Die Strukturen bestehen noch – Zeit zum Handeln
Kein gewöhnlicher Dienstag, dieser Tag der Befreiung. Während ich sonst an diesem Wochentag von einer Sitzung zur nächsten eile, habe ich diesmal sehr intensive Termine. Am Vormittag bin ich auf dem Erfurter Zentralfriedhof, wo der Opfer der Hitler-Barbarei gedacht wird. Erfreulicherweise findet das Gedenken parteiübergreifend statt und auch die deutsch-russische und die deutsch-amerikanische Freundschaftsgesellschaft sind dabei. Das ist wichtig, denn es gab auf alle Seiten Opfer und so wird denn auch angeregt zusätzlich zum sowjetischen Ehrenfriedhof eine Gedenkstelle für die amerikanischen Opfer einzurichten.

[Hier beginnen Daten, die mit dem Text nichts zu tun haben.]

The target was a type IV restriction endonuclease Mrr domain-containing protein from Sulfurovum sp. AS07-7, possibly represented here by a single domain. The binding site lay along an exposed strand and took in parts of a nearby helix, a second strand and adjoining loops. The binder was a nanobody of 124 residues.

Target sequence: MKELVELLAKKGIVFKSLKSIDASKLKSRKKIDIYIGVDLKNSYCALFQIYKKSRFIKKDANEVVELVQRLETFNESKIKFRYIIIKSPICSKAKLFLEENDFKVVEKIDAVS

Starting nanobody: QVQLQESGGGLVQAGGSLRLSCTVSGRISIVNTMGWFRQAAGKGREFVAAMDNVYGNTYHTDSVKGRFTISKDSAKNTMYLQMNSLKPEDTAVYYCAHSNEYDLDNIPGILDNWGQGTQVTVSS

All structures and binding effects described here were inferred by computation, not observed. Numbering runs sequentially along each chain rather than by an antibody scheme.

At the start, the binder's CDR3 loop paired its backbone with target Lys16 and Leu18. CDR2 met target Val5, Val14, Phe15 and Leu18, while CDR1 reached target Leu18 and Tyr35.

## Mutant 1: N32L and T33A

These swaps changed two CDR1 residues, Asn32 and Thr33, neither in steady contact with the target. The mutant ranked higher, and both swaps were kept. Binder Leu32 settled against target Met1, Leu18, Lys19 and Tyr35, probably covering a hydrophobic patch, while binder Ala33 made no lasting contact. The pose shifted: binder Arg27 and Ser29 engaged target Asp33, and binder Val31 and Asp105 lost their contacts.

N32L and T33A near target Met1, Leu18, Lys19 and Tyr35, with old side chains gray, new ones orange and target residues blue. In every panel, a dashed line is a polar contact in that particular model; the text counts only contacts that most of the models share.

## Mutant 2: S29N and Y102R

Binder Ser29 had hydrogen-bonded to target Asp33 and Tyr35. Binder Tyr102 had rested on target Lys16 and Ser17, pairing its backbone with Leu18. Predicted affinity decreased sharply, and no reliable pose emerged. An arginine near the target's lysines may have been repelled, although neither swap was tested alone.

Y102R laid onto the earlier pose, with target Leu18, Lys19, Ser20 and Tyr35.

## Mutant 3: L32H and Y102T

Anschließend geht es in den Landtag zur Buchvorstellung „Made in Thüringen“. Über zwanzig Autoren haben sich darin mit der Entstehung des NSU-Terrornetzwerks auseinandergesetzt – mit den gesellschaftlichen Fehlern, mit dem Versagen des Verfassungsschutzes und dem Wegschauen der Politik. Als Herausgeber will ich das Buch nicht allzu sehr loben. Es ist ja klar, dass ich es nicht herausgegeben hätte, wenn ich es nicht für richtig und wichtig halten würde. Am besten macht man sich selber ein Bild davon: Der Verlag bietet auf seiner Webseite das Inhaltsverzeichnis und eine Leseprobe an. Außerdem hat Salve TV einen Filmbeitrag über das Buch gemacht. Ich kann nur versichern, dass sich das Lesen wirklich lohnt. Für uns ist das Buch Mahnung und Handlungsanweisung zugleich, denn die Strukturen, die den rechten Terror möglich gemacht haben, sind fast alle noch die gleichen wie zur Entstehung der NSU.

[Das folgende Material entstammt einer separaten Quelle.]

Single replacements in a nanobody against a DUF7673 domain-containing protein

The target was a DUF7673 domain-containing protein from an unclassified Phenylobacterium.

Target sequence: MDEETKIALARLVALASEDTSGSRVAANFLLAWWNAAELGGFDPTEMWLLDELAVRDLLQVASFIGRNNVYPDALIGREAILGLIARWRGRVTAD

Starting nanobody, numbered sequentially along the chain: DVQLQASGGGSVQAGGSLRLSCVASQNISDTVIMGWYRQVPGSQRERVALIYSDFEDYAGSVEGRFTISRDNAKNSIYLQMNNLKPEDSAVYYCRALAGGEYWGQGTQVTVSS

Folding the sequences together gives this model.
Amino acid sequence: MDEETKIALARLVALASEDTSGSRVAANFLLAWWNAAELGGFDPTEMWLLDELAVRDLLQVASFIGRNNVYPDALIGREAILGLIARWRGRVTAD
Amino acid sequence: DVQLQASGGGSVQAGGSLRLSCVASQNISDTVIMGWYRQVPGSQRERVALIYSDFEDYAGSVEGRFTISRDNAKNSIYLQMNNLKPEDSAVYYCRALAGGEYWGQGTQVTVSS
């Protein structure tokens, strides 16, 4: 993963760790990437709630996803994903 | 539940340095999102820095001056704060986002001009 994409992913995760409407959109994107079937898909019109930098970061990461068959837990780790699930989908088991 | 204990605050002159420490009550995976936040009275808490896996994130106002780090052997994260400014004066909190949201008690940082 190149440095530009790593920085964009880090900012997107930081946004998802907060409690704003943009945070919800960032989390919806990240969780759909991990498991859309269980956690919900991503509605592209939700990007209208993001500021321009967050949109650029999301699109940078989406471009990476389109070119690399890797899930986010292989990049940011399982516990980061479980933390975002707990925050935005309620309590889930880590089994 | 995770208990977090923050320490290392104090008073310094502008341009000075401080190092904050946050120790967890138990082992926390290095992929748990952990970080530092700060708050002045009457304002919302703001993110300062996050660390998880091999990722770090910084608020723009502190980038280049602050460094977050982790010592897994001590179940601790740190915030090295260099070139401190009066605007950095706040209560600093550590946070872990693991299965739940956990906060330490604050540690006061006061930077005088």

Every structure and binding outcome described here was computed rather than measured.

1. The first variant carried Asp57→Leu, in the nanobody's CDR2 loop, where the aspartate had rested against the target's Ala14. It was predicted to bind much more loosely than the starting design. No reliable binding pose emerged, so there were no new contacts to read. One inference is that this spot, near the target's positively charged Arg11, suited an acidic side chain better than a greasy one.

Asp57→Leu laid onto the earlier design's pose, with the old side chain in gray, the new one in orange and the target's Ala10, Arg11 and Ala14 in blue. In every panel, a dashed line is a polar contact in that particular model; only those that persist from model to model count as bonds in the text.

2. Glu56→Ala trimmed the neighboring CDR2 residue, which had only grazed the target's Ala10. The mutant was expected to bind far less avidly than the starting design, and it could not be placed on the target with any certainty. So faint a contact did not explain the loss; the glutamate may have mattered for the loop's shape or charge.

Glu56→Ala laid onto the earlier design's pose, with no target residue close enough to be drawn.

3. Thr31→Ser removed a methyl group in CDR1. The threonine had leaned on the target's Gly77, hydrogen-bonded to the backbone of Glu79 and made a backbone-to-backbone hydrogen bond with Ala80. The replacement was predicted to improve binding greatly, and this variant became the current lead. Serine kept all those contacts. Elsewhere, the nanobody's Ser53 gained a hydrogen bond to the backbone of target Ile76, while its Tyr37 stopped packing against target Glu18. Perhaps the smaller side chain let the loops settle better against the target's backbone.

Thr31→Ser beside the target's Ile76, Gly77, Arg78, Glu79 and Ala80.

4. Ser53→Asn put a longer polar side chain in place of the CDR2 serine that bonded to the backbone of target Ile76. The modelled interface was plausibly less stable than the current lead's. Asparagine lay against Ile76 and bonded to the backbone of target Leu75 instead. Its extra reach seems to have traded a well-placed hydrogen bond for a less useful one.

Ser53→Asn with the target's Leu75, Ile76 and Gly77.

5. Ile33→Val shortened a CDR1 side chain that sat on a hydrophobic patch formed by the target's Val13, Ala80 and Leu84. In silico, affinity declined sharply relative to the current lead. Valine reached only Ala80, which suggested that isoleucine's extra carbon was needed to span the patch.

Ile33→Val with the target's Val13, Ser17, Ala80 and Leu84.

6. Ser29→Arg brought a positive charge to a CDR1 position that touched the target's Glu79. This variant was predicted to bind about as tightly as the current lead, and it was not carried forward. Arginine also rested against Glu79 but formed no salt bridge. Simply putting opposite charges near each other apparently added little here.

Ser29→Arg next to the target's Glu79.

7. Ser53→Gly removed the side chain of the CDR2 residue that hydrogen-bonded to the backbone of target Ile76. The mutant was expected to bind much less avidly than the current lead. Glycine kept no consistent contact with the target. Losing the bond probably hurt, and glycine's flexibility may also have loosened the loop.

Dienstagabend war ich im Erfurter Rathaus zu einem Konzert von Avitall Gerstetter. Sie ist die erste jüdische Kantorin in Deutschland und ihre Musik war einfach wunderschön. Allerdings erreicht mich noch im Rathaus eine sehr dringende Bitte aus NRW. Sahra Wagenknecht sollte am Mittwoch in Mönchengladbach zum Wahlkampfabschluss sprechen, ist aber kurzfristig ausgefallen. Und nun suchen die Genossinnen und Genossen einen Ersatz. Also plane ich meinen Mittwoch rasch um und freue mich, dass ich am Sonntagabend – wenn wir den Wiedereinzug in den Landtag von NRW feiern – sagen kann, dass ich auch ein kleines bisschen dazu beigetragen habe.